The entry of Bain Capital was completed with the issue of a bond which allowed Italmatch to open to external investors for the first time since its foundation. By now, the fortunate definition of “pocket multinational” coined by Maurizio Turci, perfect for the first 20 years of Italmatch life, was beginning to be closer to a reality whose rapid growth path knew no bounds and was also beginning to envision a possible future listing on the Stock Exchange.
The definition actually became completely anachronistic in the following four years, which not only saw Italmatch more than double its Ebitda, increasing from 67 million Euros in 2018 to 142 million in 2022, but also opened up to a new, further participation which took place in 2023, with the entry into the capital of the Saudi Arabian industrial investment company Dussur, in addition to new managers’ investments. Dussur, part of the Sovereign fund PIF, in addition to acquiring a minority share of just under 20%, also invested a further sum of 100 million Euros as a capital increase.

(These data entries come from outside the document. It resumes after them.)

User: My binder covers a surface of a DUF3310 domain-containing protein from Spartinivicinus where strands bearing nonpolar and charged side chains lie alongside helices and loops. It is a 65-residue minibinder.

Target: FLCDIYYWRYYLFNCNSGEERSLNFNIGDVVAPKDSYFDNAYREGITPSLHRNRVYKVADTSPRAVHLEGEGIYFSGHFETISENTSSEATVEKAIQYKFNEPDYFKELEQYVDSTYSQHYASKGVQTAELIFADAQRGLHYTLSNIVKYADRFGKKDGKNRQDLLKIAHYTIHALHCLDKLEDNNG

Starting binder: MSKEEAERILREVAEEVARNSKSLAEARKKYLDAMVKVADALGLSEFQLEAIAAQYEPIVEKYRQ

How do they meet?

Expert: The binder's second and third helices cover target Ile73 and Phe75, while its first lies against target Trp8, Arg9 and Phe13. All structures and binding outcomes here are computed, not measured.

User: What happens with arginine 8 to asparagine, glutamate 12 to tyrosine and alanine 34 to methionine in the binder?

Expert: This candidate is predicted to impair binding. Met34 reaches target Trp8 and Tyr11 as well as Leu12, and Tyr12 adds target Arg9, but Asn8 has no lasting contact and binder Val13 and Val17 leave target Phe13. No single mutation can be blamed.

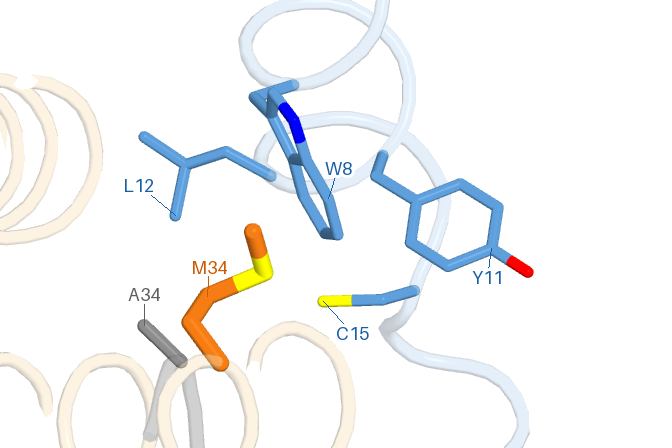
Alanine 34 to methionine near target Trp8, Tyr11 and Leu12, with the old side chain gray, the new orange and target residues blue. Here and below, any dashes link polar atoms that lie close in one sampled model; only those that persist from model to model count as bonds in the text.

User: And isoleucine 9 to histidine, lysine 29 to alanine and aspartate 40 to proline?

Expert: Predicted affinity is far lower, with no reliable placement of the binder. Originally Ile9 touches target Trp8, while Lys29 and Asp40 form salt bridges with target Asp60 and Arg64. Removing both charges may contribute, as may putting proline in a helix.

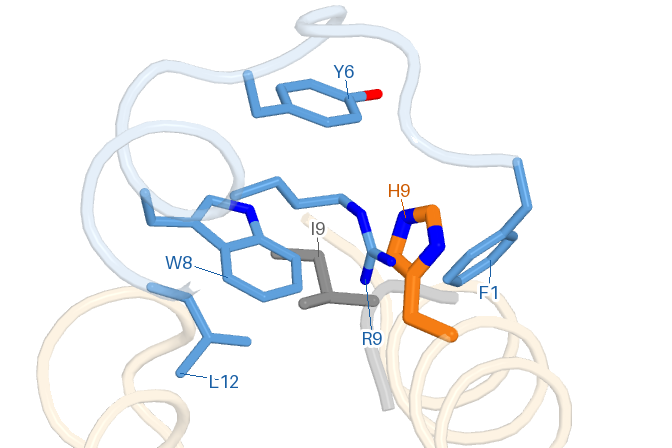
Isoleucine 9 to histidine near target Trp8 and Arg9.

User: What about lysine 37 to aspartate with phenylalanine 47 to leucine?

The operation was particularly significant in strengthening Italmatch’s presence in the Middle East and Saudi Arabia, contributing to regional economic diversification and making Dussur itself take “a step forward towards fulfilling our mandate to locate new capabilities within the Kingdom”, as stated by its CEO, Raed Al-Rayes. “Italmatch represents for Saudi a “pot” of interesting technologies for localization in the Kingdom”, continued Dussur CEO. On the other hand, the Middle East and Saudi Arabia in particular are the new frontiers of an increasingly fundamental business for Italmatch: one that looks at green chemistry and, more generally, at ESG (environmental, social and governance) criteria and categories, in one of the future expected highest growth countries.